Consider a pseudo-NMOS inverter fabricated in a 0.25-μm CMOS technology for which μnCox = 115 μA/V², μpCox = 30 μA/V², Vtn = −Vtp = 0.5 V, and VDD = 2.5 V. Let the W/L ratio of QP be (0.25 μm/0.25 μm) and r = 9. Find:
(a) VOH, VOL, VIL, VIH , VM, NMH, and NML
(b) (W/L)n
(c) Istat and PD
(d) tPLH , tPHL, and tP, assuming a total capacitance at the inverter output of 7 fF
(a) VOH = VDD = 2.5 V
VOL is determined from Eq. (15.24) as
V_{OL} = (V_{DD} – V_{t}) \left[1 – \sqrt{1 – \frac{1}{r}} \right] (15.24)
V_{OL} = (2.5 – 0.5) \left[1 – \sqrt{1 – \frac{1}{9}} \right] = 0.11 V
VIL is determined from Eq. (15.20) as
V_{IL} = V_{t} + \frac{V_{DD} – V_{t}}{\sqrt{ r (r + 1})} (15.20)

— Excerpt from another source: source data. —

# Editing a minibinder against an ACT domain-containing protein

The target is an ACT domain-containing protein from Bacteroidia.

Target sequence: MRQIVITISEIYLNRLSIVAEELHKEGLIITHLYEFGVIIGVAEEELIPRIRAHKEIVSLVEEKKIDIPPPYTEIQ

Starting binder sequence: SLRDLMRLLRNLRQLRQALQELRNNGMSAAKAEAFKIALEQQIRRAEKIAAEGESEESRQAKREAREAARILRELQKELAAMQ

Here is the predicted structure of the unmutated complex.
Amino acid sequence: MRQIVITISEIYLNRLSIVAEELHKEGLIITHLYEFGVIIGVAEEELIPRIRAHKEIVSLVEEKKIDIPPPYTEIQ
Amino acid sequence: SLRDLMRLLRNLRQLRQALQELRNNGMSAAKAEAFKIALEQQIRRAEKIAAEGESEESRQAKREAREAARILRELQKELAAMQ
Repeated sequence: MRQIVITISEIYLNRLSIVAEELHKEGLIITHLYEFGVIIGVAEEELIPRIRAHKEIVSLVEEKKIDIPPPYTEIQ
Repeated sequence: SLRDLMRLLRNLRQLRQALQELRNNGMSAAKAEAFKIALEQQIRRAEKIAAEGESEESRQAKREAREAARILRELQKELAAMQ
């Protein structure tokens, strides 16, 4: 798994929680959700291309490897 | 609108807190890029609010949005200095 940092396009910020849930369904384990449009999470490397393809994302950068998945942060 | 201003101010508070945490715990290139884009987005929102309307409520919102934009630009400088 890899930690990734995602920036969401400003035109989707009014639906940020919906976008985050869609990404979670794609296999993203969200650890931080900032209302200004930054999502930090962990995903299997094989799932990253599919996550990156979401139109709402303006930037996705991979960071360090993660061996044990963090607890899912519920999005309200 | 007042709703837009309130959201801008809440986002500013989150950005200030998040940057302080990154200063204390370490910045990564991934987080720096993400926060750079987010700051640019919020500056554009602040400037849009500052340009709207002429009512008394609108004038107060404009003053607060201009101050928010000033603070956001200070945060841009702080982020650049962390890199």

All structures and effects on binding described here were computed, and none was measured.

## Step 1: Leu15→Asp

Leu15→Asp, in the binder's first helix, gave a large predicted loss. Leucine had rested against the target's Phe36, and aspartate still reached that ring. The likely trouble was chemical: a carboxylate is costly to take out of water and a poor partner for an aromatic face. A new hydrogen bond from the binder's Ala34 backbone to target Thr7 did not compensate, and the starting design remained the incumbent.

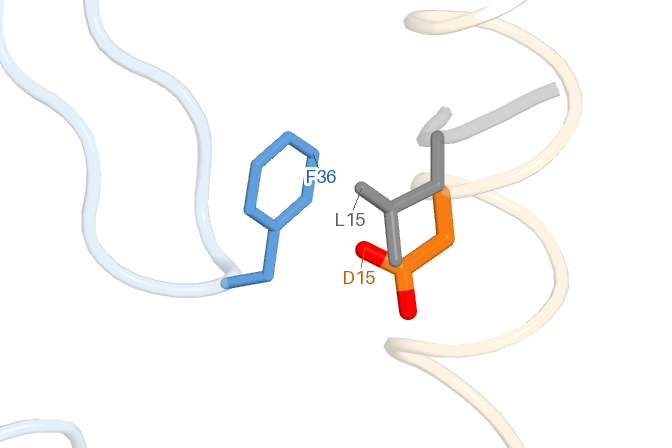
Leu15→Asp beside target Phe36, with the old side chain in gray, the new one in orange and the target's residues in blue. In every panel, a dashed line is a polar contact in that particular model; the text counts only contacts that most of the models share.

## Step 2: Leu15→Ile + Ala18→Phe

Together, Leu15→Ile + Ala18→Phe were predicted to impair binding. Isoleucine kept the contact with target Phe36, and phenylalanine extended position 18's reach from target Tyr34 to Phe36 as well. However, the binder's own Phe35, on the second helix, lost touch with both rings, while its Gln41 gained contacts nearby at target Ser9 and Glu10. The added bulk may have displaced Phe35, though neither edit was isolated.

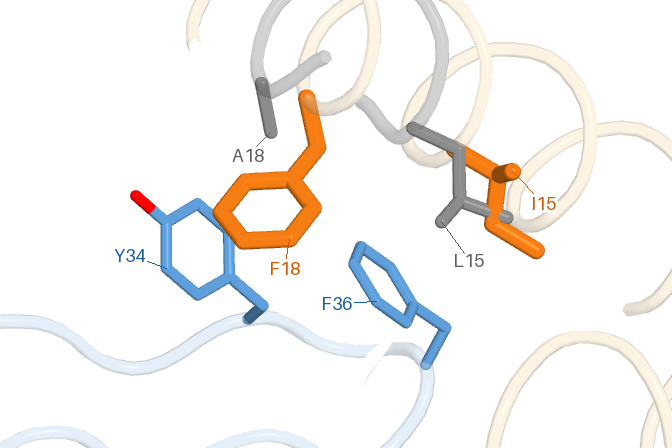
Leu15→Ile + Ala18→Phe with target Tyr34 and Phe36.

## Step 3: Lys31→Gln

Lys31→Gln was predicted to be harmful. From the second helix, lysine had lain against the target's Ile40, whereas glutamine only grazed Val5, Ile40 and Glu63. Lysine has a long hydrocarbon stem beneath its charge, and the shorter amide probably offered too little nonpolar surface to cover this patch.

V_{IL} = 0.5 + \frac{2.5 – 0.5}{\sqrt{9 (9 + 1)}} = 0.71 V
VIH is determined from Eq. (15.23) as
V_{IH} = V_{t} + \frac{2}{\sqrt{3 r}} (V_{DD} – V_{t}) (15.23)
V_{IH} = 0.5 + \frac{2}{\sqrt{3 × 9}} × (2.5 − 0.5) = 1.27 V
VM is determined from Eq. (15.21) as
V_{M} = V_{t} + \frac{V_{DD} – V_{t}}{\sqrt{r + 1}} (15.21)

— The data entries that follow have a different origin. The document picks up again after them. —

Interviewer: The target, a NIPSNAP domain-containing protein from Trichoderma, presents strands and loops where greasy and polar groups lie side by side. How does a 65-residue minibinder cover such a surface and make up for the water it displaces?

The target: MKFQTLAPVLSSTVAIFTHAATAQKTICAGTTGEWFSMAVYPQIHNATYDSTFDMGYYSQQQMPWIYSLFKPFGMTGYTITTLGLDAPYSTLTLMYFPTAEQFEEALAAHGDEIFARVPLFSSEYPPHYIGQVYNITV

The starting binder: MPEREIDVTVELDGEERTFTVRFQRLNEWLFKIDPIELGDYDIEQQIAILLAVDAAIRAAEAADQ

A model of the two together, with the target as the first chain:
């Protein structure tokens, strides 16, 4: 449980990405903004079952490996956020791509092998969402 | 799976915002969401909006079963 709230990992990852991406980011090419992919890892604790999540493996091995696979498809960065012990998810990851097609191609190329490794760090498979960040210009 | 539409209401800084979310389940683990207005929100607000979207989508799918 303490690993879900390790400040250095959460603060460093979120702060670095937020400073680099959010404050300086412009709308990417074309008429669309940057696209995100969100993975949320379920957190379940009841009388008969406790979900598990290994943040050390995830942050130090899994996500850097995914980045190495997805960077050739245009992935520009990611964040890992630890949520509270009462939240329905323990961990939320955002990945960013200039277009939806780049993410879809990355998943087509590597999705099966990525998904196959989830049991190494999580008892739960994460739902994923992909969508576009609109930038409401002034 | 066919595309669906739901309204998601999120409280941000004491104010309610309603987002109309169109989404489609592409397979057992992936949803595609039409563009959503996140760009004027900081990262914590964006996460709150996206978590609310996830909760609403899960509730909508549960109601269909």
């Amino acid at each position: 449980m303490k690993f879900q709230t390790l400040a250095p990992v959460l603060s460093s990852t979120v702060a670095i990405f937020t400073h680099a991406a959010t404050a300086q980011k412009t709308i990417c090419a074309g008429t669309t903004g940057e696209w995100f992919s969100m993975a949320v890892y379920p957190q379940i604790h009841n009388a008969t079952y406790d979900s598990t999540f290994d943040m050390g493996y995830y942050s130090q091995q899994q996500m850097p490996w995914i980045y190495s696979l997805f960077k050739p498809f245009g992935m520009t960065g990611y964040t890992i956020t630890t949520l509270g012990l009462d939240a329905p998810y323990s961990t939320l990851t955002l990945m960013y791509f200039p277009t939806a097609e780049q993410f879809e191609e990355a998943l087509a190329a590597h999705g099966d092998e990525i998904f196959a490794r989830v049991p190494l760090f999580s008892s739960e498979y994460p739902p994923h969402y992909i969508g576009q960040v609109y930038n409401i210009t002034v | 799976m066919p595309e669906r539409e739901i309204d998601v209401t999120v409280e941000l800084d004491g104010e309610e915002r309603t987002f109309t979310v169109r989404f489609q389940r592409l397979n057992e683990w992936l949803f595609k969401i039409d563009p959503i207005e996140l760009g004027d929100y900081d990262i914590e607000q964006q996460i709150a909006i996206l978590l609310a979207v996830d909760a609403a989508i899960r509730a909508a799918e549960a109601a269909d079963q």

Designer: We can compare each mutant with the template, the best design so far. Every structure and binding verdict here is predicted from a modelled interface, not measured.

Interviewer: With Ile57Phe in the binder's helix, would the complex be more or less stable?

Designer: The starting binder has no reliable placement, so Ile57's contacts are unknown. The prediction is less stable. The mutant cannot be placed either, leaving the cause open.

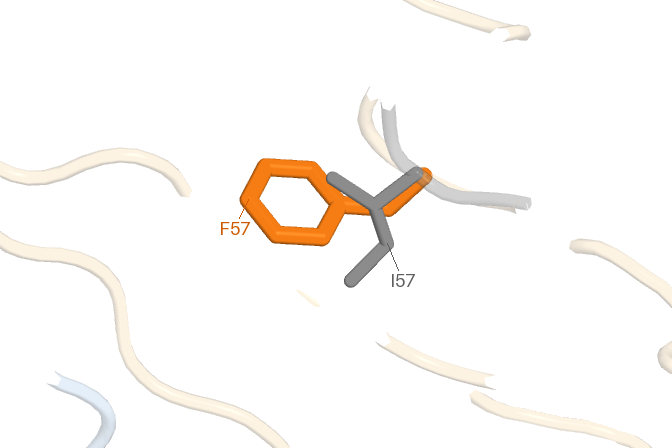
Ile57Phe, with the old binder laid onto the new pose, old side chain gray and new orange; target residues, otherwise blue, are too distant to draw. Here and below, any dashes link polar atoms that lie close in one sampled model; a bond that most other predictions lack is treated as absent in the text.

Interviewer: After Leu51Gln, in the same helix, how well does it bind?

V_{M} = 0.5 + \frac{2.5 – 0.5}{\sqrt{9 + 1}} = 1.13 V
The noise margins can now be determined as
NMH = VOH − VIH = 2.5 − 1.27 = 1.23 V
NML = VIL − VOL = 0.71 − 0.11 = 0.60 V
Observe that the noise margins are not equal and that NML is rather low.
(b) The W/L ratio of QN can be found from
\frac{μ_{n}C_{ox} (W/L)_{n}}{μ_{p}C_{ox}(W/L)_{p}} = 9
\frac{115 × (W/L)_{n}}{30 × 1} = 9
Thus,
(W/L)n = 2.35
(c) The dc current in the low-output state can be determined from Eq. (15.25) as
I_{stat} = \frac{1}{2} k_{p}(V_{DD} – V_{t})^{2} (15.25)
I_{stat} = \frac{1}{2} × 30 × 1 (2.5 − 0.5)^{2} = 60 μA
The static power dissipation can now be found from
PD = IstatVDD
= 60 × 2.5 = 150 μW
(d) The low-to-high propagation delay can be found by using Eqs. (15.28) and (15.29):
t_{PLH} \simeq \frac{α_{p}C}{k_{p}V_{DD}} (15.28)
α_{p} = 2 / \left[\frac{7}{4} – 3 \left(\frac{V_{t}}{V_{DD}}\right) + \left(\frac{V_{t}}{V_{DD}}\right)^{2} \right] (15.29)
αp = 1.68
t_{PLH} = \frac{1.68 × 7 × 10^{−15}}{30 × 10^{−6} × 1 × 2.5} = 0.16 ns
The high-to-low propagation delay can be found by using Eqs. (15.30) and (15.31):
t_{PHL} \simeq \frac{α_{n}C}{k_{n}V_{DD}} (15.30)
α_{n} = 2 / \left[1 + \frac{3}{4} \left(1 – \frac{1}{r}\right) – \left(3 – \frac{1}{r}\right) \left(\frac{V_{t}}{V_{DD}}\right) + \left(\frac{V_{t}}{V_{DD}}\right)^{2} \right] (15.31)
αn = 1.77
t_{PHL} = \frac{1.77 × 7 × 10^{−15}}{115 × 10^{−6} × 2.35 × 2.5} = 0.02 ns
Now, the propagation delay can be determined, as
t_{p} = \frac{1}{2} (0.16 + 0.02) = 0.09 ns
Although the propagation delay is considerably greater than that of a standard CMOS inverter, this is not an entirely fair comparison: Recall that the advantage of pseudo-NMOS occurs in gates with large fan-in, not in a single inverter.